▶ RECORDS PROVIDED:
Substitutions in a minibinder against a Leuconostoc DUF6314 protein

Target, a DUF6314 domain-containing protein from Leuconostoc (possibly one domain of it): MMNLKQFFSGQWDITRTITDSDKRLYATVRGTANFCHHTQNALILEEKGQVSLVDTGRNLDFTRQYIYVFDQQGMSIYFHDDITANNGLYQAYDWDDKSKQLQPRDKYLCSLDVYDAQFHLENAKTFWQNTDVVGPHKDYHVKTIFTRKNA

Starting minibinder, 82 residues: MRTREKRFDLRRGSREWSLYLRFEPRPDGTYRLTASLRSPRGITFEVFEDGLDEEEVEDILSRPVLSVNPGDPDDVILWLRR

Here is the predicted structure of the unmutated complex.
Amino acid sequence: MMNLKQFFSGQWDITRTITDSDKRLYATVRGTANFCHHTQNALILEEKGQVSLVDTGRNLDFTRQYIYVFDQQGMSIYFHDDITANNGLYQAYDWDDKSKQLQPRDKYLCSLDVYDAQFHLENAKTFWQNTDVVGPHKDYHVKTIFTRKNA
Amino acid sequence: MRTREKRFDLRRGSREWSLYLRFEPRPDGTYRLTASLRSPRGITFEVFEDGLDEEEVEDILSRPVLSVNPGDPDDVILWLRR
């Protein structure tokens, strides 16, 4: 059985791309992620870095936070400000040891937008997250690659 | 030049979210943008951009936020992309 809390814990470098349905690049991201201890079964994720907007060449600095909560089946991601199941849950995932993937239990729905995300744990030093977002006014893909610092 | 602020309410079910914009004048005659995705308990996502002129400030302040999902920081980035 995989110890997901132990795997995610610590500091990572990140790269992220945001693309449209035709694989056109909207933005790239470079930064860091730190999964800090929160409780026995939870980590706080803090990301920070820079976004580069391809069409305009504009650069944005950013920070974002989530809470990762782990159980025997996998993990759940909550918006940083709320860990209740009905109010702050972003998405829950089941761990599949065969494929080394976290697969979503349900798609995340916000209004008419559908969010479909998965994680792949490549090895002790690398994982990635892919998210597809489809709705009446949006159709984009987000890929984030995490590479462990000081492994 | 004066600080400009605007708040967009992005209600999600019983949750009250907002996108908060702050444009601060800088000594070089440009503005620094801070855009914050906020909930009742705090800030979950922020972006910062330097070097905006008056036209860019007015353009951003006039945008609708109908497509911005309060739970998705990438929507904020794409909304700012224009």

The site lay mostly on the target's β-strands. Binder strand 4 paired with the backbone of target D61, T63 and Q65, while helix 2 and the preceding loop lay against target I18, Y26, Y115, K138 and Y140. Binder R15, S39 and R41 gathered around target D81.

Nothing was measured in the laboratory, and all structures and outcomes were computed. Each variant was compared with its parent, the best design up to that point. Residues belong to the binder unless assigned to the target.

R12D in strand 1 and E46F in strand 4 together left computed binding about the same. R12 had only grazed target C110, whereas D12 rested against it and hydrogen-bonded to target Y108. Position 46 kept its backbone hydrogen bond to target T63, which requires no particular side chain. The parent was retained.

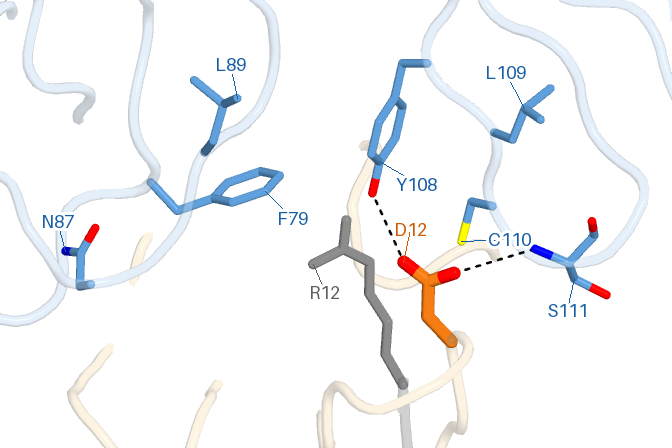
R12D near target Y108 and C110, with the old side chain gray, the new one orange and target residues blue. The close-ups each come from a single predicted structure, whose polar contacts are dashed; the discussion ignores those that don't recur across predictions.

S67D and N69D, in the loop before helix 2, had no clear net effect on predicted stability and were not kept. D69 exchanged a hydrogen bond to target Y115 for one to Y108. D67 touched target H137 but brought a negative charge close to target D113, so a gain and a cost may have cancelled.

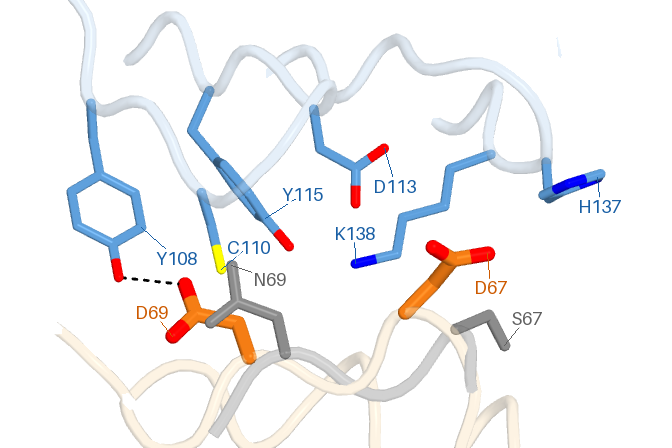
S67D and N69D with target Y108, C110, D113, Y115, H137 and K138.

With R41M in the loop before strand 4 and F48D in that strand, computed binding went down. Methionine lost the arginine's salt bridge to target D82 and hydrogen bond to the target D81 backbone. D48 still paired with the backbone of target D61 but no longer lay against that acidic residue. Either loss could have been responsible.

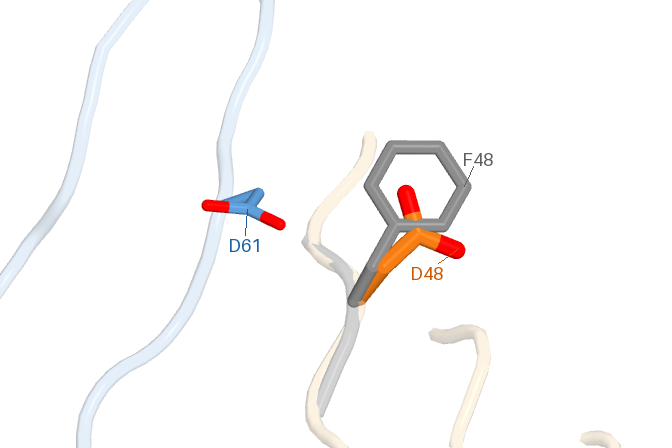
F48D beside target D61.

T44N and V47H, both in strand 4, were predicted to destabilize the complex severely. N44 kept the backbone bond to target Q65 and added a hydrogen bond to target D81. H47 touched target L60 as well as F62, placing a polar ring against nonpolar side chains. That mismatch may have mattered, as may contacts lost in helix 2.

▶ WHAT THE TASK REQUIRES:
If a line in the records above holds the string "helix", copy it out.

▶ ANSWER FOR THIS EXERCISE:
The site lay mostly on the target's β-strands. Binder strand 4 paired with the backbone of target D61, T63 and Q65, while helix 2 and the preceding loop lay against target I18, Y26, Y115, K138 and Y140. Binder R15, S39 and R41 gathered around target D81.
S67D and N69D, in the loop before helix 2, had no clear net effect on predicted stability and were not kept. D69 exchanged a hydrogen bond to target Y115 for one to Y108. D67 touched target H137 but brought a negative charge close to target D113, so a gain and a cost may have cancelled.
T44N and V47H, both in strand 4, were predicted to destabilize the complex severely. N44 kept the backbone bond to target Q65 and added a hydrogen bond to target D81. H47 touched target L60 as well as F62, placing a polar ring against nonpolar side chains. That mismatch may have mattered, as may contacts lost in helix 2.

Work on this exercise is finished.